Büyükçekmece’de kadın müdür yardımcısını boğazından bıçakla yaralayan 16 yaşındaki öğrencinin emniyetteki ifadesi ortaya çıktı. Oynadığı oyundan etkilenip bıçak koleksiyonu yaptığını söyleyen Şüpheli, “Okula çanta getirdiğim için onunla da dalga geçtiler. Ben bu duruma sinirlendim. Müdür yardımcısının odasına gittim. Kendisine devamsız durumumu sordum. Bir anda sinir patlaması yaşadım. Sinir patlaması yaşayınca üzerimde bulunan bıçağı çıkardım ve müdür yardımcısı Şükran Çalışkan’a sapladım” dediği öğrenildi.
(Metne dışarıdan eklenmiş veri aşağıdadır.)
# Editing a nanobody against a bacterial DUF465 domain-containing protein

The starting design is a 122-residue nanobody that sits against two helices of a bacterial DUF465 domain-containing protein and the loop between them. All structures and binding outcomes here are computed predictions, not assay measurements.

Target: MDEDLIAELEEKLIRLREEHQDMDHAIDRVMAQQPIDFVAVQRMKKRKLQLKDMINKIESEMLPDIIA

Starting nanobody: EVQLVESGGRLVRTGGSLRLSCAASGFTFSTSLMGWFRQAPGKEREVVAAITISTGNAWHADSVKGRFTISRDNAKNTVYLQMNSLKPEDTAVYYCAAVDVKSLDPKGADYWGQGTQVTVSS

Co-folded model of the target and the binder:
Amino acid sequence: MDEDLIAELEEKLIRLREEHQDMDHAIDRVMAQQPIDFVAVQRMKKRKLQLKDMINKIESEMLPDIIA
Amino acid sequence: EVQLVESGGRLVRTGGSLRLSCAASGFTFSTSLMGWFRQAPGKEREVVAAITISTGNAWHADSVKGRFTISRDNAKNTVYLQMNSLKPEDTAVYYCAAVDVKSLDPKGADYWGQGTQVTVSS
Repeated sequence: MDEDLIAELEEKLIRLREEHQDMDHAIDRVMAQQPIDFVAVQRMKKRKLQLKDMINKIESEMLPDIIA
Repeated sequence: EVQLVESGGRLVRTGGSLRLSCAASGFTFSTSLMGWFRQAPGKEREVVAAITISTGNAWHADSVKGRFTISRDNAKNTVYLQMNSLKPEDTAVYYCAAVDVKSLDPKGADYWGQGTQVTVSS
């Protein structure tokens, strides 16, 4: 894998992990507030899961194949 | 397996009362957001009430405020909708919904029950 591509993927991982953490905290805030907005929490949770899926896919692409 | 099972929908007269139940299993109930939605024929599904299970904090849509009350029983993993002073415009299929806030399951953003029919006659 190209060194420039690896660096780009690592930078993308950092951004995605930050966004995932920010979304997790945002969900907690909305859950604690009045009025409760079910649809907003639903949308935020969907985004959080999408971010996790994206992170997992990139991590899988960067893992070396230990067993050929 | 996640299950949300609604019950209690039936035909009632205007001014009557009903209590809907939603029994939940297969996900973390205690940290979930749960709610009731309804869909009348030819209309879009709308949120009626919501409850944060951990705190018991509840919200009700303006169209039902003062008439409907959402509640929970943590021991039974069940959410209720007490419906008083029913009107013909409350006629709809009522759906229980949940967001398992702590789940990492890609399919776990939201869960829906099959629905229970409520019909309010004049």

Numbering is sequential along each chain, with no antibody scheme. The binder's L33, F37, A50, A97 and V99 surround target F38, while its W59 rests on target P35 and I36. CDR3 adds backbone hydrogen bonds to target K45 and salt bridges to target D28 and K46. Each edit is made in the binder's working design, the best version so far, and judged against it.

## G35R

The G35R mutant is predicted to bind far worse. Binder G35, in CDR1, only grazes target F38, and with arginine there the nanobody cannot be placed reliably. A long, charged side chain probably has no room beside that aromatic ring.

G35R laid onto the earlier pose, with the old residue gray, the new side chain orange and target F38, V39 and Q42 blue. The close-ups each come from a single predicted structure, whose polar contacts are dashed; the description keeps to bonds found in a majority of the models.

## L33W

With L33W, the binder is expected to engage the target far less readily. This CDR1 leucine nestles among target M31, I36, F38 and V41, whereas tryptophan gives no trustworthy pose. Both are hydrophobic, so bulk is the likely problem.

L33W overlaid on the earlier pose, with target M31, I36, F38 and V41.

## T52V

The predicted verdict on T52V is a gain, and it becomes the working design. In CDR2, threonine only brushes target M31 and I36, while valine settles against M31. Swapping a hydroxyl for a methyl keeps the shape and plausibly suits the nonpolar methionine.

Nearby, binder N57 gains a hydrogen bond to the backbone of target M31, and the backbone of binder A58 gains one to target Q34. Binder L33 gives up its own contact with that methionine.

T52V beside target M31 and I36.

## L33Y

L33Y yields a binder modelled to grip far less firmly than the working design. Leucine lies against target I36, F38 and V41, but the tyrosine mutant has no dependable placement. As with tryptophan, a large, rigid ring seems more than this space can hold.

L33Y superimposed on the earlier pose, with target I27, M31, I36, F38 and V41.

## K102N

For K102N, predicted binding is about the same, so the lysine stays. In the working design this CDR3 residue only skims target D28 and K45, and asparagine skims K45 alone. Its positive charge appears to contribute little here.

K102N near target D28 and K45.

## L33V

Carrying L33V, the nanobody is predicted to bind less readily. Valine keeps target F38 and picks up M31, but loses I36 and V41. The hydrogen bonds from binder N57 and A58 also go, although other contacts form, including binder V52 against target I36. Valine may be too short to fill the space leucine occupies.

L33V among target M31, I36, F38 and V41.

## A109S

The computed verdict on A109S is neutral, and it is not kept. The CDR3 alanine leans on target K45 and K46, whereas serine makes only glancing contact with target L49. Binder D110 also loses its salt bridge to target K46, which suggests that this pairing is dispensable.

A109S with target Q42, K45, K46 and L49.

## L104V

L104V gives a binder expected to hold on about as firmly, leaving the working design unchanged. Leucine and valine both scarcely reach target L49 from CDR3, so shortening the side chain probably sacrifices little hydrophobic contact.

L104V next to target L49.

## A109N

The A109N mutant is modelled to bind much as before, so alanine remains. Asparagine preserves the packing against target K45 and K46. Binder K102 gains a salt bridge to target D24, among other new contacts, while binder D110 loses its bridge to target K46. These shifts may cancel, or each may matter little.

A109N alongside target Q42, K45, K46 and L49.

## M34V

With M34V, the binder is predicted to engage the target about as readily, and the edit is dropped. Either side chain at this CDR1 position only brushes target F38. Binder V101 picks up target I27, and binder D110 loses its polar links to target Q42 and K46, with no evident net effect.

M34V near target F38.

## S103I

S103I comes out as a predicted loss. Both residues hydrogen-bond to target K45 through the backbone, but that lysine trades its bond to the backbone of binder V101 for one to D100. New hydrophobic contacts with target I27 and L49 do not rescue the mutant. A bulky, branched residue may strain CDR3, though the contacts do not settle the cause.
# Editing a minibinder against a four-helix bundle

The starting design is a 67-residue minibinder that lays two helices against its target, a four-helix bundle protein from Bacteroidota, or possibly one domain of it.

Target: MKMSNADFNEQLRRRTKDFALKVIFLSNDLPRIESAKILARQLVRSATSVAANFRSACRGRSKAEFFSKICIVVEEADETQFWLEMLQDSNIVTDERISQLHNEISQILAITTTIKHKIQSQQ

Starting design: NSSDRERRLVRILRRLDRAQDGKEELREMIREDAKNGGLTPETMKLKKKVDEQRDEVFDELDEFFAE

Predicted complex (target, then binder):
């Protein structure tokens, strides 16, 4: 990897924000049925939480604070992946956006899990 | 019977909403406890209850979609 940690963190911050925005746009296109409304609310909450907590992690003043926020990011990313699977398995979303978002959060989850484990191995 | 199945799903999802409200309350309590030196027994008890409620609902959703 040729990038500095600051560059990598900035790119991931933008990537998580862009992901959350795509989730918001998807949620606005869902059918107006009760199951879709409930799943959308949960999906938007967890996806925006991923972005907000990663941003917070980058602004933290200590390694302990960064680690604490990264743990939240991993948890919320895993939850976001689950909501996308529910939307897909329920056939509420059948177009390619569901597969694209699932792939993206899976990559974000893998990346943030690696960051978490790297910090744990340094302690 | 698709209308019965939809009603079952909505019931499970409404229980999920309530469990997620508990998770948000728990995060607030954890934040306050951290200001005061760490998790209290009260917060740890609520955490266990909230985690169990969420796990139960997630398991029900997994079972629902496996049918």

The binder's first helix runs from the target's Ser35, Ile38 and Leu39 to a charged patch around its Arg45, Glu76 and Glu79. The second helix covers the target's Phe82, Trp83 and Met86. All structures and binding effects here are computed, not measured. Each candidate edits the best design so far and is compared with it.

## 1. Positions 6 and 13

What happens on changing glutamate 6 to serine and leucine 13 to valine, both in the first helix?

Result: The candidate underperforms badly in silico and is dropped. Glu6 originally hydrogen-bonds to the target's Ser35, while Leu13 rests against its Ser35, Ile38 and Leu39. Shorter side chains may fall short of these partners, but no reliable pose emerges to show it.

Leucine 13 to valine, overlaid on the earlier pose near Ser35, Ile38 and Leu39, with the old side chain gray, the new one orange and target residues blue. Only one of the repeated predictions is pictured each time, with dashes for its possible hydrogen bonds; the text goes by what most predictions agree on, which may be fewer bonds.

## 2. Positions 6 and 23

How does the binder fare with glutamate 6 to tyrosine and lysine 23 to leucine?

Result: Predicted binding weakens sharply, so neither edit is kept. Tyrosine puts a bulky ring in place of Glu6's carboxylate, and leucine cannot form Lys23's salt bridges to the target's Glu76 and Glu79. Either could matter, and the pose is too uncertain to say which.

Büyükçekmece ilçesi Kumburgaz Mahallesi’nde bulunan bir meslek lisesinde dün 16 yaşındaki psikolojik rahatsızlığı olduğu öğrenilen öğrenci B.Y.E. okulun kadın müdür yardımcısının boğazına bıçak saplayıp kaçmıştı. Gözaltına alınan Öğrencinin emniyetteki ifadesi ortaya çıktı.


“Çantamda bulunan bıçaklar ile koleksiyonumdur, bu aletler oynadığım oyunda da bulunuyor”


oynadığı oyuna özenerek bıçak koleksiyonu yaptığını söyleyen B.Y.E, ifadesinde “dying light" çekiç ve jop benim isimli bilim kurgu oyununu oynamaktayım. Çantamda bulunan bıçaklar koleksiyonumdur. Bu aletler oynadığım oyunda da bulunuyor. Ben de oyunda kullandığım bu aletlerin gerçeğini de alarak koleksiyon yaptım. Bugün koleksiyonumda bulunan bu aletleri arkadaşlarıma da göstermek amacıyla çantama koymuştum” dediği öğrenildi.



“Sinir patlaması yaşayınca üzerimde bulunan bıçağı müdür yardımcısına sapladım”


İfadesinin devamında okula gittiğini ve arkadaşlarının kıyafeti ile dalga geçtiğini belirten şüpheli, “Okulda gittim. Okulda yine benim kıyafetim ile dalga geçtiler. Okula çanta getirdiğim için onunla da dalga geçtiler. Ben bu duruma sinirlendim. Konuşmak için müdür yardımcısının odasına gittim. Kendisine devamsız durumumu sordum. Dosyaya sunmuş olduğum psikiyatrik raporumu devamsızlığımdan düşüp düşemeyeceğini sordum. Müdür yardımcısı Şükran Çalışkan bakmak için bilgisayarını açtı. Bilgisayara baktığı anda ben bir anda sinir patlaması yaşadım. Ben aynı zamanda sinir hastasıyım. Hastanede tedavi gördüm. Kırmızı reçeteli ilacı kullandım. Sinir patlaması yaşayınca üzerimde bulunan bıçağı çıkardım ve müdür yardımcısı Şükran Çalışkan’a sapladım. Aslında koluna saplamak için bıçağı salladım. Ancak o engel olmak için elimi tuttu. Elime tutunca bıçak kayarak boynuna denk geldi. Müdür yardımcısının beni sinirlendirecek bir eylemi olmadı. Ben okulda benimle dalga geçildiği için genel olarak sinirliydim ve kafama takıyordum. Bıçakladıktan sonra okuldan kaçtım. Daha sonra polis merkezine giderek kendim teslim oldum” dediği öğrenildi.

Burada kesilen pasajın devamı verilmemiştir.